EXCERPTED RECORDS Block Start

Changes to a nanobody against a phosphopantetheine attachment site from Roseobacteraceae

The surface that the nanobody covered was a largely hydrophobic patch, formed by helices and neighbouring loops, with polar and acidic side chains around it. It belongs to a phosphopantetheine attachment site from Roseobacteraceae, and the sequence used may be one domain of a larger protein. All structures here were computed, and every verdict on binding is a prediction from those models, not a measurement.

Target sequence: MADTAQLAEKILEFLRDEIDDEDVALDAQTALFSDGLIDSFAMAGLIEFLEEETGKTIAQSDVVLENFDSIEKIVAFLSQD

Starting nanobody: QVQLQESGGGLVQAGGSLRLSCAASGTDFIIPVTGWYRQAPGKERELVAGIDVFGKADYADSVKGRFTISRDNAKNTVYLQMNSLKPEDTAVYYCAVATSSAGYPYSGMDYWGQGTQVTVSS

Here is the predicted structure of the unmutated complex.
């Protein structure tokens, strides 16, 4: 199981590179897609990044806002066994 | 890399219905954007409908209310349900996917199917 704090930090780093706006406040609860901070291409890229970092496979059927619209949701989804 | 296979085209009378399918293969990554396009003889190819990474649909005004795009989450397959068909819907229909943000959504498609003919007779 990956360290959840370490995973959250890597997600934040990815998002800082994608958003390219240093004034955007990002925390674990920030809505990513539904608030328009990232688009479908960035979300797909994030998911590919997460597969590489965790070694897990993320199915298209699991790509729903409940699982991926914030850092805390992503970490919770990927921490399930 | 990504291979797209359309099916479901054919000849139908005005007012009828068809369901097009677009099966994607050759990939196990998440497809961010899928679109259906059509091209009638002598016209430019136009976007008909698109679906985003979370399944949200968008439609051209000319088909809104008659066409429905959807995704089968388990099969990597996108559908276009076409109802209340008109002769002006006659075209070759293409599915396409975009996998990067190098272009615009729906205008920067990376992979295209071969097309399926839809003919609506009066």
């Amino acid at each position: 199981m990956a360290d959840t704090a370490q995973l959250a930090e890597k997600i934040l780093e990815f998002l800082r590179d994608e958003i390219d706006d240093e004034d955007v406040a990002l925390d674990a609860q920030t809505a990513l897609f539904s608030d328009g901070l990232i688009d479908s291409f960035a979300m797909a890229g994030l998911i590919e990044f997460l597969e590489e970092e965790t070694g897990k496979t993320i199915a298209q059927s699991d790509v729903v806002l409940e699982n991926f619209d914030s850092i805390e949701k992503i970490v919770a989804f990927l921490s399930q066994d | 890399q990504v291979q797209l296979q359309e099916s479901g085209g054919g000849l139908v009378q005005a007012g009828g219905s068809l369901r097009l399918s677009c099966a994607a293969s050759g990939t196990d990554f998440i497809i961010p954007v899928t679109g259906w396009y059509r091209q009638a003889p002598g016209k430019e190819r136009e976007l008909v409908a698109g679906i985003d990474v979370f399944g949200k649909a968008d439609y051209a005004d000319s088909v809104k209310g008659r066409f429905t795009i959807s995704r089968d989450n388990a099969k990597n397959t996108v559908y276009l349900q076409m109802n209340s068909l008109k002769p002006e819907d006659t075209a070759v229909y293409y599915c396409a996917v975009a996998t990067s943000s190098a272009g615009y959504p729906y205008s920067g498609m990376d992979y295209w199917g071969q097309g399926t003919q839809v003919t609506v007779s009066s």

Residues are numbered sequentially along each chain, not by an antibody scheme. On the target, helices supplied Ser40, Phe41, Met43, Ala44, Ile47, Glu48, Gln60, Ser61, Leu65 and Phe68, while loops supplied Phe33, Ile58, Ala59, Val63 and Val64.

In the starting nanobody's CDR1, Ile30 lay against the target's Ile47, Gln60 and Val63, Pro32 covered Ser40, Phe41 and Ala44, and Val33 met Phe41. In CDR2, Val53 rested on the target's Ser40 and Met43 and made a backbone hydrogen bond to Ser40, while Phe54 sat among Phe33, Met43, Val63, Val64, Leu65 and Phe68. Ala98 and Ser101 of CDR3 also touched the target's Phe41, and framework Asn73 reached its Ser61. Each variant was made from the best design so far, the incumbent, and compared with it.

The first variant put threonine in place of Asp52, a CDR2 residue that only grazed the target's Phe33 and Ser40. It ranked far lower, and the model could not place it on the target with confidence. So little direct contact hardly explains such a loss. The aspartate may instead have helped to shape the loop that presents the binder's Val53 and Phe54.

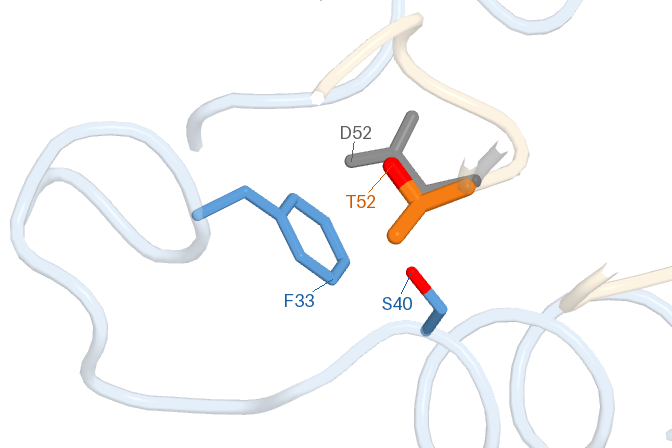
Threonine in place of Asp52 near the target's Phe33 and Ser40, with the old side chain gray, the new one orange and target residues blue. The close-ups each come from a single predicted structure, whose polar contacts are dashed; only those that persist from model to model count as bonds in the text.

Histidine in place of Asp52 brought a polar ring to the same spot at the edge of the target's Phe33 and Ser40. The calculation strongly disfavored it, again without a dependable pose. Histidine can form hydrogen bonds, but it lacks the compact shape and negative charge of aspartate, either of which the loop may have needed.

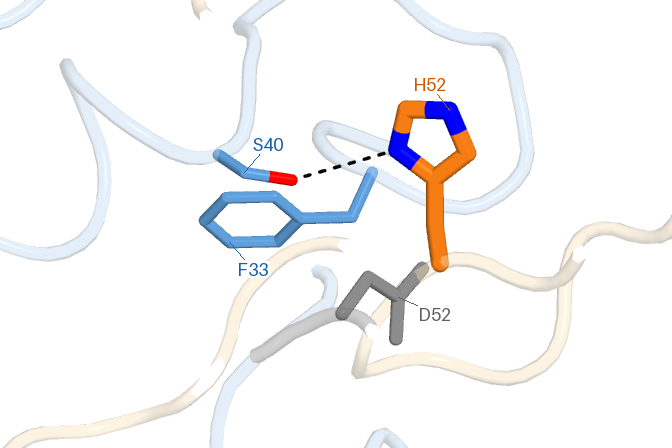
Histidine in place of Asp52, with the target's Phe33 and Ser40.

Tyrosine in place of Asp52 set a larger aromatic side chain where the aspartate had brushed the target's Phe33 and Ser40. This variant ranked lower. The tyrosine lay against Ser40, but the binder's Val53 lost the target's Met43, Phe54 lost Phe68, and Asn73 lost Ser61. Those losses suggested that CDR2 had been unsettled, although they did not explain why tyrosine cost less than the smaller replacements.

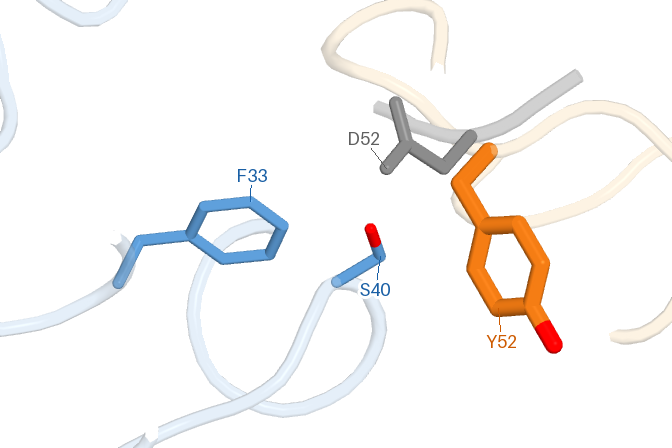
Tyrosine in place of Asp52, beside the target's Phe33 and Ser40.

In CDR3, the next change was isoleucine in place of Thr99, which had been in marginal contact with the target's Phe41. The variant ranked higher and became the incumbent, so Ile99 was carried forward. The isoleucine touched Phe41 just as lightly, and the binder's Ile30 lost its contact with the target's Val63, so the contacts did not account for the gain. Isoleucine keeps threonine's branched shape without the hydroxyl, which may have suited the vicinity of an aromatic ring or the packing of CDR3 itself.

EXCERPTED RECORDS Block End

> [REQUIRED WORK] The lines to return are those holding the string "bonds" anywhere in the listing above.

> [RESULT OF THIS EXERCISE]
Threonine in place of Asp52 near the target's Phe33 and Ser40, with the old side chain gray, the new one orange and target residues blue. The close-ups each come from a single predicted structure, whose polar contacts are dashed; only those that persist from model to model count as bonds in the text.
Histidine in place of Asp52 brought a polar ring to the same spot at the edge of the target's Phe33 and Ser40. The calculation strongly disfavored it, again without a dependable pose. Histidine can form hydrogen bonds, but it lacks the compact shape and negative charge of aspartate, either of which the loop may have needed.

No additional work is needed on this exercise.